Le budget 2026 prévoit 75,5 millions d’euros de subventions aux partenaires associatifs, de l’éducation populaire à la petite enfance, en passant par la culture, le sport, l’emploi et la solidarité. La Ville n’a toutefois pas indiqué quelle part exacte de cette enveloppe entrera dans le nouveau dispositif.
Le dispositif existe déjà dans le sport. Depuis la saison 2024-2025, une association qui demande une subvention à la Direction des sports doit attester qu’au moins deux membres de ses équipes dirigeantes ou encadrantes ont suivi une sensibilisation aux violences sexistes et sexuelles. La même condition vaut pour certains créneaux et locaux sportifs municipaux. Près de 500 clubs et associations étaient concernés lors de l’adoption du dispositif, dont 180 bénéficiaient de subventions.
Dans le sport, la collectivité ne finance donc pas seulement une activité : elle attache à son soutien une obligation portant sur le fonctionnement de l’association elle-même. La condition est préalable à la demande de subvention. La Ville affirme aujourd’hui que 90 % des clubs qu’elle finance ont suivi la formation obligatoire.
L’extension annoncée ferait de cette règle sportive un critère transversal de la politique associative lyonnaise. Mais les modalités générales ne sont pas encore publiées : la Ville n’indique ni la date d’entrée en vigueur, ni le nombre de responsables à former dans les autres secteurs, ni les formations qui seront reconnues. La procédure générale de demande de subvention consultée le 17 septembre détaille encore uniquement l’obligation applicable aux associations sportives.
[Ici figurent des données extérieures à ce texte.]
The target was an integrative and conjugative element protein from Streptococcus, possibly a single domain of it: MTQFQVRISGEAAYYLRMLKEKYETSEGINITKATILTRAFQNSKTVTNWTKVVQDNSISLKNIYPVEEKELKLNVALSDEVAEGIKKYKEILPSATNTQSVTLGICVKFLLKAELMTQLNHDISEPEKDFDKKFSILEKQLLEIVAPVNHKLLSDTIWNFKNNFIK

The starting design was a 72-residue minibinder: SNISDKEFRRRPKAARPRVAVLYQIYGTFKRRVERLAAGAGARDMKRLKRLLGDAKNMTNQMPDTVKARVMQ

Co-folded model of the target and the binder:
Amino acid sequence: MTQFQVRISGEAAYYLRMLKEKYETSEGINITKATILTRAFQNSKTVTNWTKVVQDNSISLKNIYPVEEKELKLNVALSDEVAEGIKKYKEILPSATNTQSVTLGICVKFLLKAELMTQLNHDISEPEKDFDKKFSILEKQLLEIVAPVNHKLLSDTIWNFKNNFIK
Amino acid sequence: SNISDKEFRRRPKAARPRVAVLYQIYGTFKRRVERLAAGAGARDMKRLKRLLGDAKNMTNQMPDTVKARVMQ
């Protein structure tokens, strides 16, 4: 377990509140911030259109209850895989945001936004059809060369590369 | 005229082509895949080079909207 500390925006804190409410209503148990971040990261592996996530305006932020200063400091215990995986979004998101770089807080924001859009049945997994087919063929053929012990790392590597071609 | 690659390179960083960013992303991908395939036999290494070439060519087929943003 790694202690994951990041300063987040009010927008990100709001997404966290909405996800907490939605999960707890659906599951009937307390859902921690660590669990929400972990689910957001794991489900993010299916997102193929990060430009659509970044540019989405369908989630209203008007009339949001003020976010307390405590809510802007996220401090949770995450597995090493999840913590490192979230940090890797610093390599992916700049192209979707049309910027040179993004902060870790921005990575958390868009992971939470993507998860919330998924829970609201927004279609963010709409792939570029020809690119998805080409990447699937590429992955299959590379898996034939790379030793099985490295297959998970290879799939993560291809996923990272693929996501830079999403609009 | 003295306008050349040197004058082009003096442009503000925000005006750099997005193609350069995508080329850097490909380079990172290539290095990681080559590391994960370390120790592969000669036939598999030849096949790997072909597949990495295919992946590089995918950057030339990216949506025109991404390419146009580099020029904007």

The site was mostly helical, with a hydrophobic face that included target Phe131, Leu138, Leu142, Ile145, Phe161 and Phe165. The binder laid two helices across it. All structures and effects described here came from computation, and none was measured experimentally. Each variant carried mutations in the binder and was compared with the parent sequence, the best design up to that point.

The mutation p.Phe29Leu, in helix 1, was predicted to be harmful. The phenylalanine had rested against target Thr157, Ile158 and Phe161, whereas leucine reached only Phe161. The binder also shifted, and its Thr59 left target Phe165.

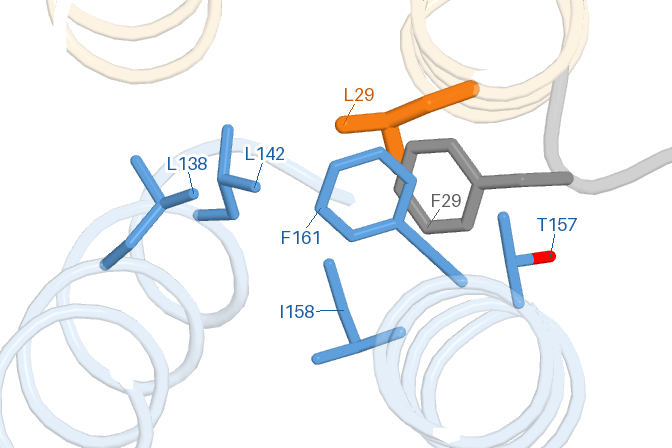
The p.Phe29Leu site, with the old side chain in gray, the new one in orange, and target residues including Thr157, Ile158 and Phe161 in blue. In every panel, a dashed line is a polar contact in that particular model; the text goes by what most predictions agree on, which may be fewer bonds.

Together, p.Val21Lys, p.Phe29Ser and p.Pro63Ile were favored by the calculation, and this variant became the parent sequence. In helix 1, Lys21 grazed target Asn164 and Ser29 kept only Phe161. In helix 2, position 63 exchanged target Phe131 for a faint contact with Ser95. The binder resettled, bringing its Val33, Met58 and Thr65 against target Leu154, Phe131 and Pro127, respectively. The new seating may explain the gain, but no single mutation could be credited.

Deux autres mesures ont été annoncées le même jour. Un fonds municipal doit financer des dépenses immédiates pour les victimes, par exemple un changement de serrure, une garde d’enfants, des nuits d’hôtel ou un déménagement. La Ville veut également augmenter son parc d’hébergement d’urgence, alors qu’elle met actuellement six appartements à disposition de l’association Le Mas pour accueillir des femmes victimes de violences, avec ou sans enfant. Ni le montant du fonds ni le nombre de logements supplémentaires ne sont encore précisés.
Ces annonces précèdent un plan municipal plus large, qui doit être élaboré avec les groupes politiques, les associations et les institutions partenaires puis soumis au conseil municipal d’ici l’été 2027. Pour les associations lyonnaises, reste une date décisive : celle de la première campagne de subventions où cette formation sera exigée.